Data extracted from a collection:
== == ==
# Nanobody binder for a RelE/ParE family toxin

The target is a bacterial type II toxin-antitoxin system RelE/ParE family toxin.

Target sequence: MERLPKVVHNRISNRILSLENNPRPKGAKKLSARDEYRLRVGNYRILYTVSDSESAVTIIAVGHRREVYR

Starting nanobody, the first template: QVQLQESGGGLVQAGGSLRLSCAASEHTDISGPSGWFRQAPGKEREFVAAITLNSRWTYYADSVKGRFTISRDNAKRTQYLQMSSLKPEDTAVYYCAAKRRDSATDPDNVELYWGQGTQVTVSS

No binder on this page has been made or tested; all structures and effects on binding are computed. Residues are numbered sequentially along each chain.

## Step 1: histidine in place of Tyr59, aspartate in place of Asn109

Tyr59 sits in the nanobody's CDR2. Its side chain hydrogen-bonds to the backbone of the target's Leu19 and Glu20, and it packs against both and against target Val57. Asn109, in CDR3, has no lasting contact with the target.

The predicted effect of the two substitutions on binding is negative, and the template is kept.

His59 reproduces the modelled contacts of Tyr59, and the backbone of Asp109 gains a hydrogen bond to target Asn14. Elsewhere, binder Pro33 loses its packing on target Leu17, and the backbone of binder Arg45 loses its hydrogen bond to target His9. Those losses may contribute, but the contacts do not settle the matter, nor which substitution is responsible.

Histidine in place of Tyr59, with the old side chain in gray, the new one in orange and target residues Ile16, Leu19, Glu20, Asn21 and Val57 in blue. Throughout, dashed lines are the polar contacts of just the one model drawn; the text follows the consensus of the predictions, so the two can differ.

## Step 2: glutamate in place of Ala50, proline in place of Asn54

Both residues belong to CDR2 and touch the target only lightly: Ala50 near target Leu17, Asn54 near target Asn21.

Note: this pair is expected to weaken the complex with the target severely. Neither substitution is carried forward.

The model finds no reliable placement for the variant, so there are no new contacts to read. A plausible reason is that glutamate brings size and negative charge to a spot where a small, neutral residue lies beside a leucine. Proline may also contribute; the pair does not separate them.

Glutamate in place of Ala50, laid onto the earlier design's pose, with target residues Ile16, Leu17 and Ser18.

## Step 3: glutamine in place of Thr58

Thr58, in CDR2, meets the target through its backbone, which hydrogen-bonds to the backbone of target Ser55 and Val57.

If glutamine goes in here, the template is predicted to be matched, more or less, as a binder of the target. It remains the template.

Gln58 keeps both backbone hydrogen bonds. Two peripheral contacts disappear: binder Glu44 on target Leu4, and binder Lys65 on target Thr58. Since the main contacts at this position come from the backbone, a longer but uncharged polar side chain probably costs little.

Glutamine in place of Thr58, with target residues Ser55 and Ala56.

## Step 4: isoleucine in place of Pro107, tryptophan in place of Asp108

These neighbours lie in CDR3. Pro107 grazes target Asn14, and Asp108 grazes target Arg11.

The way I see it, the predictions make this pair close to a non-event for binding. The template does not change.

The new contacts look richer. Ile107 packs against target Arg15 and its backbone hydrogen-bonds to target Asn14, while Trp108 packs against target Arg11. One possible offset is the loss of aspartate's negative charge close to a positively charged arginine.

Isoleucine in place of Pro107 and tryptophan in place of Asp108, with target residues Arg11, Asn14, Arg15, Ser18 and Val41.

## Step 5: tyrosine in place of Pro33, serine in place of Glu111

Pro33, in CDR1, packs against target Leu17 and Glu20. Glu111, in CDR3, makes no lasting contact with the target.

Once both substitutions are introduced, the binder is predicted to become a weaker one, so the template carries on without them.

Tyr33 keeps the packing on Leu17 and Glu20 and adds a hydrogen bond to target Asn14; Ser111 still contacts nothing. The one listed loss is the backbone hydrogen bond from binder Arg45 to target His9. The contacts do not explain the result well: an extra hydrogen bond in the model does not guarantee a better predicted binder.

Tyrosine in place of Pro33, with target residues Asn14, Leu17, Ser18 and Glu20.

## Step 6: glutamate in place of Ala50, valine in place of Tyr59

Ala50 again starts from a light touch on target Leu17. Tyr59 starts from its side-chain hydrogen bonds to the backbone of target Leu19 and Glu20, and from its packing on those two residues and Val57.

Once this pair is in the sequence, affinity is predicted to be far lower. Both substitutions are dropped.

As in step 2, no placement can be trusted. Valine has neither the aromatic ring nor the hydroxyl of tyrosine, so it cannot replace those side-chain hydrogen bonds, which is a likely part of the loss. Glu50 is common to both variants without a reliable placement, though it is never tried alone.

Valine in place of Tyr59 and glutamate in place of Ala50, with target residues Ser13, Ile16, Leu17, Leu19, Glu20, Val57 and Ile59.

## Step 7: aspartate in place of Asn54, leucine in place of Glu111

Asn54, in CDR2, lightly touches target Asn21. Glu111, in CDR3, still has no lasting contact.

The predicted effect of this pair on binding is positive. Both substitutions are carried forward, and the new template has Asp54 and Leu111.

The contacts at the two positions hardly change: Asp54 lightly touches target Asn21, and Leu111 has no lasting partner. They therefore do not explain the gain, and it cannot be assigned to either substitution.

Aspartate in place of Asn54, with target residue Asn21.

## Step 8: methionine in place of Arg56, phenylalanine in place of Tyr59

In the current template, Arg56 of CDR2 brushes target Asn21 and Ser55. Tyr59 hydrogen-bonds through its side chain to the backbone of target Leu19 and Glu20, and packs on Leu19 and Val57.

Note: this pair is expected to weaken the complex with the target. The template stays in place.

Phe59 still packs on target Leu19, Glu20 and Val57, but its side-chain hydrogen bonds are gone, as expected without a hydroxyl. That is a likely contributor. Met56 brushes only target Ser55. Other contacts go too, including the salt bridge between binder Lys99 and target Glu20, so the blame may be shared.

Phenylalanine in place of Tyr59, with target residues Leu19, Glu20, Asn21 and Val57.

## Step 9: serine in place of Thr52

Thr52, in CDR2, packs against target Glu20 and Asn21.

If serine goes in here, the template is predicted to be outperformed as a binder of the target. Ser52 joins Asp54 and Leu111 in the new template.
== == ==
● **Exercise description**
An exact, complete copy of the lines above from the one with "If glutamine goes" through the one with "Tyr33 keeps the" is the whole answer.

● **Answer to this exercise**
If glutamine goes in here, the template is predicted to be matched, more or less, as a binder of the target. It remains the template.

Gln58 keeps both backbone hydrogen bonds. Two peripheral contacts disappear: binder Glu44 on target Leu4, and binder Lys65 on target Thr58. Since the main contacts at this position come from the backbone, a longer but uncharged polar side chain probably costs little.

Glutamine in place of Thr58, with target residues Ser55 and Ala56.

## Step 4: isoleucine in place of Pro107, tryptophan in place of Asp108

These neighbours lie in CDR3. Pro107 grazes target Asn14, and Asp108 grazes target Arg11.

The way I see it, the predictions make this pair close to a non-event for binding. The template does not change.

The new contacts look richer. Ile107 packs against target Arg15 and its backbone hydrogen-bonds to target Asn14, while Trp108 packs against target Arg11. One possible offset is the loss of aspartate's negative charge close to a positively charged arginine.

Isoleucine in place of Pro107 and tryptophan in place of Asp108, with target residues Arg11, Asn14, Arg15, Ser18 and Val41.

## Step 5: tyrosine in place of Pro33, serine in place of Glu111

Pro33, in CDR1, packs against target Leu17 and Glu20. Glu111, in CDR3, makes no lasting contact with the target.

Once both substitutions are introduced, the binder is predicted to become a weaker one, so the template carries on without them.

Tyr33 keeps the packing on Leu17 and Glu20 and adds a hydrogen bond to target Asn14; Ser111 still contacts nothing. The one listed loss is the backbone hydrogen bond from binder Arg45 to target His9. The contacts do not explain the result well: an extra hydrogen bond in the model does not guarantee a better predicted binder.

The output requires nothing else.